I’ve managed it - but only with a partner I wasn’t actually living with.


#22

#23

an extv thought that the line ‘why can’t we have some meat?!’ was ‘why cant we have some mince?!’.

broke up with her, obviously.


#24

Pre-arranged airport itineraries are a well-known gusset-moistener.


#25

Plus the fact that I dick on her at yellow car every single time.


#26

This is exactly the level on which a great many of our arguments happen.


#27

save it for Thursday


#28

I bet you cut them too big/ thick and use an inappropriate knife

Infuriating


#29

I’m with you.

Surely Orcs eat in the equivalent of an armed forces’ mess, so having a big canteen is perfectly reasonable.


#30

I don’t know what that is and I don’t care to find out.


#31

NEVER BROWSE


#32

Do you put blinkers on? The whole store is designed in such a way as to make browsing an inevitability.


#33

His main issue is the inconsistency of whichever style. I don’t own a sharp knife really, but a couple of millimetres either way never did anyone any harm


#34

Even if there’s not a physical menu you’re 100% right


#35

dunno why but this has done me

such a marckee response :grinning:


#36

Going into town for the evening with no dinner booking. Nailed on argument, followed by a Wagamamas and a journey home on the Northern Line in silence.


#37

Used to argue about the washing up (I usually left it to him because I hate it, but I did nigh on twice the amount of chores he did to make up for it).
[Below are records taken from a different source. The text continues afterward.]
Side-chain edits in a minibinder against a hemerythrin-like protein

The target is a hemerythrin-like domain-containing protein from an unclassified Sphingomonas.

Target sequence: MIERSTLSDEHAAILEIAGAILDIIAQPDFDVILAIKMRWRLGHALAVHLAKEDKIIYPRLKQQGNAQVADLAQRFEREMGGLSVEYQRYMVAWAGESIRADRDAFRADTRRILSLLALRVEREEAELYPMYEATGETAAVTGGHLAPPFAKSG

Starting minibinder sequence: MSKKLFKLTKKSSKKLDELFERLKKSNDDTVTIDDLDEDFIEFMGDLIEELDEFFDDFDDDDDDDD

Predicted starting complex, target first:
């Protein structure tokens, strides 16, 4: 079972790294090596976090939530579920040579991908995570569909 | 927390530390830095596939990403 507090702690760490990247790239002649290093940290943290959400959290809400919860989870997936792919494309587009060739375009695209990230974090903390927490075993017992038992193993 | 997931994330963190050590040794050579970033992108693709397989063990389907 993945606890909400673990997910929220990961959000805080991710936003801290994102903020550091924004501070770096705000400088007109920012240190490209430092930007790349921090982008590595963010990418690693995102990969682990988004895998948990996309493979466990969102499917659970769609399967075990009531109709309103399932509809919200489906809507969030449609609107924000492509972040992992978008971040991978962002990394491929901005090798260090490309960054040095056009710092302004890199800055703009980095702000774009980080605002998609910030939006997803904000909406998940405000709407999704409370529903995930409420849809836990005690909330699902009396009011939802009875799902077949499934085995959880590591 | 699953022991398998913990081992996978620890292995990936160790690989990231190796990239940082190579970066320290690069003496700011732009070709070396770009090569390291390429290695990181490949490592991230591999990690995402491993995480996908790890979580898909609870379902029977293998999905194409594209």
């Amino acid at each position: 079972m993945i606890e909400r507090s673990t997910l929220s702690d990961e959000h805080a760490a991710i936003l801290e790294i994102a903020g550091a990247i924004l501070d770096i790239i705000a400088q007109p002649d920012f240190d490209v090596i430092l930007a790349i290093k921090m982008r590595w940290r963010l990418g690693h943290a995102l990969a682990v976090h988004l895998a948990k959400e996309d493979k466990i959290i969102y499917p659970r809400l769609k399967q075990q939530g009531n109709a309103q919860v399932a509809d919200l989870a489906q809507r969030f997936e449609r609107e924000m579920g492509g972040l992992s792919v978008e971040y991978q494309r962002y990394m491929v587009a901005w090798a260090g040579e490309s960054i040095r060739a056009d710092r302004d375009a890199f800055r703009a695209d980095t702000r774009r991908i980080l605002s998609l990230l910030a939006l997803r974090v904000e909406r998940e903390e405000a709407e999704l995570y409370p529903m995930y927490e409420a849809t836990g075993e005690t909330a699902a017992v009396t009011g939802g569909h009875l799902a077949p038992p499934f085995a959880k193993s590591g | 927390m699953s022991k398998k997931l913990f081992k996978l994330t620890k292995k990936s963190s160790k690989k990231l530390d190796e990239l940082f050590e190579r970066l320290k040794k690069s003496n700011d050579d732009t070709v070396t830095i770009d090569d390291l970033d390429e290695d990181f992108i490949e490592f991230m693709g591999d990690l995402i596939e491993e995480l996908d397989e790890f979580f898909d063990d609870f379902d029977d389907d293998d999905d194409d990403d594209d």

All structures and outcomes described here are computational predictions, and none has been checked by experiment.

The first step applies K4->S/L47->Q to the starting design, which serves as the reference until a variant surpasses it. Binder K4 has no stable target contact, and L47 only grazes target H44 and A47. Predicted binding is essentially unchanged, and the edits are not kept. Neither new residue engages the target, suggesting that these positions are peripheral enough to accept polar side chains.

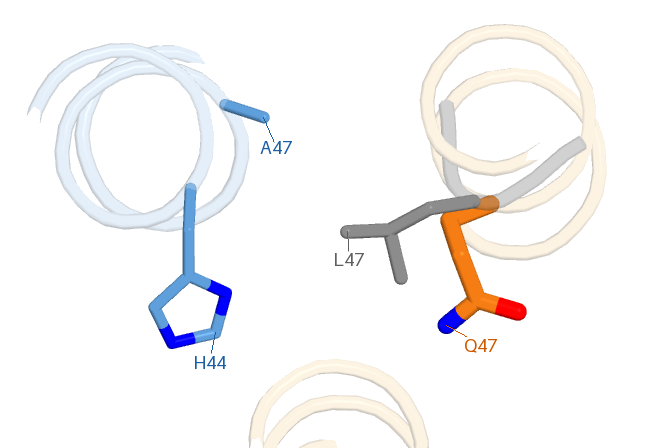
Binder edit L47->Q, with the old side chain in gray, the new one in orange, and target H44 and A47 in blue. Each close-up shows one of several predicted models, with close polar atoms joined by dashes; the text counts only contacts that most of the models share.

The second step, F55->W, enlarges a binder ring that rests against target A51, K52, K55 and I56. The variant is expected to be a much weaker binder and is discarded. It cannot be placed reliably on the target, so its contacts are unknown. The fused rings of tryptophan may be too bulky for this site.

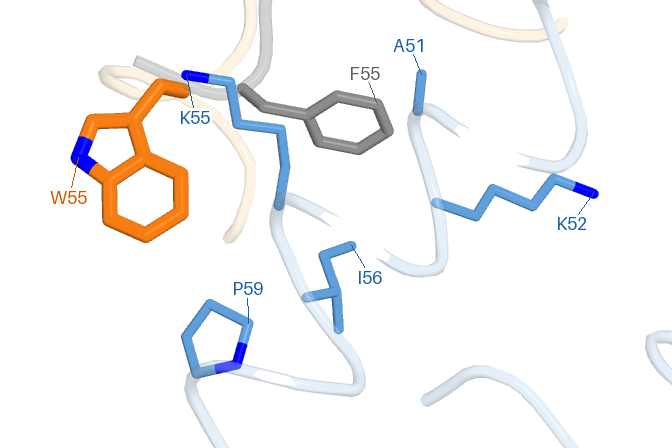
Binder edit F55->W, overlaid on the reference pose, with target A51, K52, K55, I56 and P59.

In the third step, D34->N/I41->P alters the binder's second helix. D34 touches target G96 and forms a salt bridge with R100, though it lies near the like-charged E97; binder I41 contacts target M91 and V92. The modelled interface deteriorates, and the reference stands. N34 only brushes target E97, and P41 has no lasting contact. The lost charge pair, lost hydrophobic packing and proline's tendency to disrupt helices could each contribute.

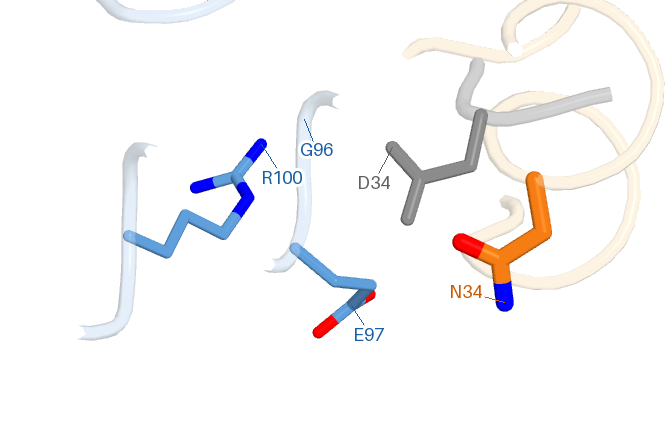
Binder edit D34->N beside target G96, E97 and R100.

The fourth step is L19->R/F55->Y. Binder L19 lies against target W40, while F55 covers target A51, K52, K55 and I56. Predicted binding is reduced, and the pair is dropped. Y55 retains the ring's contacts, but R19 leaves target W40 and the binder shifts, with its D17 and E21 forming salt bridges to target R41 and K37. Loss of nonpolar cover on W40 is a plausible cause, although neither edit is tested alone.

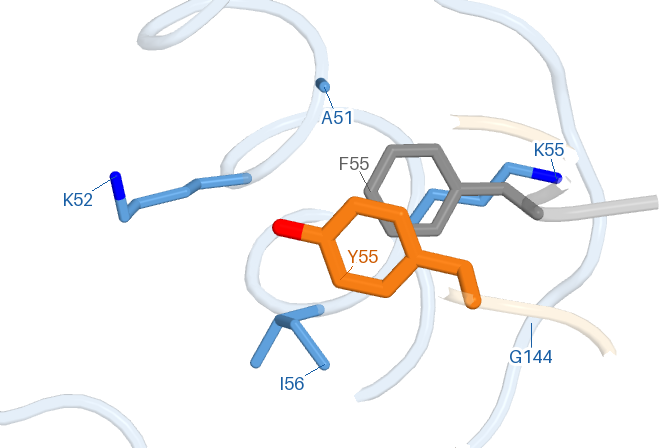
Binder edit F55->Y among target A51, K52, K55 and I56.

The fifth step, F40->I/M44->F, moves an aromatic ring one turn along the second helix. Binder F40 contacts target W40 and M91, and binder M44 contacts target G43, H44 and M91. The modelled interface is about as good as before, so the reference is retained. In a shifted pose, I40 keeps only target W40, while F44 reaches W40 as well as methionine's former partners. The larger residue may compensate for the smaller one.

Then we moved into a flat with a dishwasher. Domestic bliss.


#38

Selfridges has two: the Champagne & Oyster Bar in the foodhall on the ground floor, and The Corner Restaurant and Champagne Bar on the second floor. Everyone knows that, obviously.


#39

FFS, we’ve been through this before:

Go in through the exit, and straight to the warehouse bit. Never go through the maze.